▸ Exercise instructions:
For the data below, give the number of lines in which "Phyllobacterium" occurs. Include nothing besides that number.

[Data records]

————————

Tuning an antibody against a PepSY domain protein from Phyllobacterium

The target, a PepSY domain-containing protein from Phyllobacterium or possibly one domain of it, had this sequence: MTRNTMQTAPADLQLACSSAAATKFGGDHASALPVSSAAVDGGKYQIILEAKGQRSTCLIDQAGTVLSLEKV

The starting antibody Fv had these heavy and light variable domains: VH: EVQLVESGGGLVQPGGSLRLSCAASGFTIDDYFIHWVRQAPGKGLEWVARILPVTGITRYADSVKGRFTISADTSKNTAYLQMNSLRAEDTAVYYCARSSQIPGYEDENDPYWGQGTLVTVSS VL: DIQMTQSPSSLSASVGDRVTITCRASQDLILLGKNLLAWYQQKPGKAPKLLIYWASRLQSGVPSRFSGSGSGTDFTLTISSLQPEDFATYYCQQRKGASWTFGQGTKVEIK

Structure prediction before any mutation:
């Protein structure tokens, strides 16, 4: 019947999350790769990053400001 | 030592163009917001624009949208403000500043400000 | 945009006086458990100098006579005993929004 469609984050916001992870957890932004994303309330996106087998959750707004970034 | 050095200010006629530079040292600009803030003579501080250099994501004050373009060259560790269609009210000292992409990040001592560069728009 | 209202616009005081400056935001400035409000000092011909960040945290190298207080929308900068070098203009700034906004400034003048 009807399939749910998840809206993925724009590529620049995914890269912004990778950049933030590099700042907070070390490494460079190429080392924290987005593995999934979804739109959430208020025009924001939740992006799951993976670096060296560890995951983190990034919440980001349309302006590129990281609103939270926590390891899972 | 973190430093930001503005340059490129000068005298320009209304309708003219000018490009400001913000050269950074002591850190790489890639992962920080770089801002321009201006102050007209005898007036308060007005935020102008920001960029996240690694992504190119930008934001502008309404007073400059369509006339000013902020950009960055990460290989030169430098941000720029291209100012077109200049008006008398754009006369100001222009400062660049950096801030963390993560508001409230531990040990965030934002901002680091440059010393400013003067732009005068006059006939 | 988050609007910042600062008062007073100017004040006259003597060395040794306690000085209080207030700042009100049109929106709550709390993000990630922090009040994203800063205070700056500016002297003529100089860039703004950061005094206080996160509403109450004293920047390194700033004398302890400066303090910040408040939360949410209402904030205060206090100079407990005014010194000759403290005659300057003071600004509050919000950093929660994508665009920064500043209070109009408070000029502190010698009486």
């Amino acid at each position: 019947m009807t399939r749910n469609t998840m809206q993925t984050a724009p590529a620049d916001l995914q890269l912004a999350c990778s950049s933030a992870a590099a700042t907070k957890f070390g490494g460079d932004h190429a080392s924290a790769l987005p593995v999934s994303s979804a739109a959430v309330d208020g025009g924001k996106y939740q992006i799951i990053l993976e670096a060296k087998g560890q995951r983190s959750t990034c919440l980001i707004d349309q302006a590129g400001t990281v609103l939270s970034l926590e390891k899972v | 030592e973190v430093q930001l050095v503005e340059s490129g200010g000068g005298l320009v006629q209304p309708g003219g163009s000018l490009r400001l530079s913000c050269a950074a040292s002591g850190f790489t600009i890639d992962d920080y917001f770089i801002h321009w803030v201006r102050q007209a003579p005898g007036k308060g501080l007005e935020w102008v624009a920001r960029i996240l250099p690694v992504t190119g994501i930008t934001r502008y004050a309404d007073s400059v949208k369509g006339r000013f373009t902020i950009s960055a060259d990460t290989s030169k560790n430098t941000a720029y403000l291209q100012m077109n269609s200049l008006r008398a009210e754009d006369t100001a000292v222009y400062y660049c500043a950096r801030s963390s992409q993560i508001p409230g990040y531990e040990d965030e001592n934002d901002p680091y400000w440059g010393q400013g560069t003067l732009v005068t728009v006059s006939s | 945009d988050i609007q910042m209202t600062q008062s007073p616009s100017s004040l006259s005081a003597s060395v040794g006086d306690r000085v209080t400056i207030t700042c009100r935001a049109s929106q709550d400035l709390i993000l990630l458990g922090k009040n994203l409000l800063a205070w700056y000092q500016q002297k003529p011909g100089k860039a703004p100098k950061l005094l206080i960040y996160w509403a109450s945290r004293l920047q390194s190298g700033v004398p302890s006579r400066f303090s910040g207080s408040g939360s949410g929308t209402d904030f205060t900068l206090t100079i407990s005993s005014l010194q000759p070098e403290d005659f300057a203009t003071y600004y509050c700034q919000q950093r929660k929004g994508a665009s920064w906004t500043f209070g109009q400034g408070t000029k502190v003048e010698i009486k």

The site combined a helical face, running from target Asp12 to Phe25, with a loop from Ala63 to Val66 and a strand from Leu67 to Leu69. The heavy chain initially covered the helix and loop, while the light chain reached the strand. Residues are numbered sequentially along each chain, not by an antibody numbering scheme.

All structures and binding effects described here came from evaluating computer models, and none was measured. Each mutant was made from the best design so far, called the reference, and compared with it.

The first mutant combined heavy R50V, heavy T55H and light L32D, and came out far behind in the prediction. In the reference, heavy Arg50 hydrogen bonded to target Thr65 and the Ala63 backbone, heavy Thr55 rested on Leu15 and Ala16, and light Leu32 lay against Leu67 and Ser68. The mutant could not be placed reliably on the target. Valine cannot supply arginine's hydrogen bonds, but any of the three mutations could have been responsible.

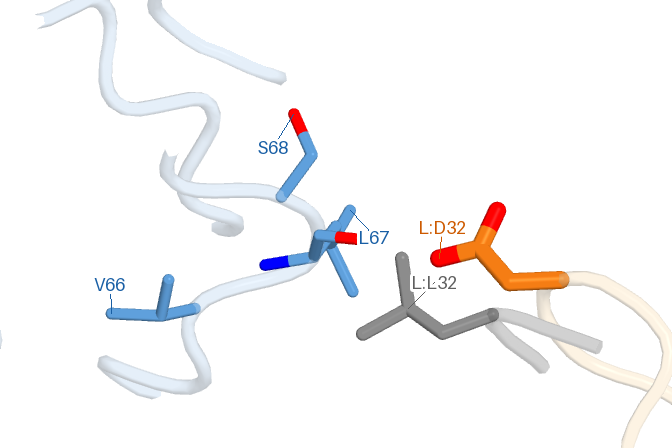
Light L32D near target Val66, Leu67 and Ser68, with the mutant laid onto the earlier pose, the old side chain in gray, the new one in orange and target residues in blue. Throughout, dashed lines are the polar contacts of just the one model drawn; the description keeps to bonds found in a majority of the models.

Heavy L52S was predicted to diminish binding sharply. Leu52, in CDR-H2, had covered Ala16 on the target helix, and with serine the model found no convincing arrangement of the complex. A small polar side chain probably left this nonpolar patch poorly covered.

————————

▸ Expected answer:
2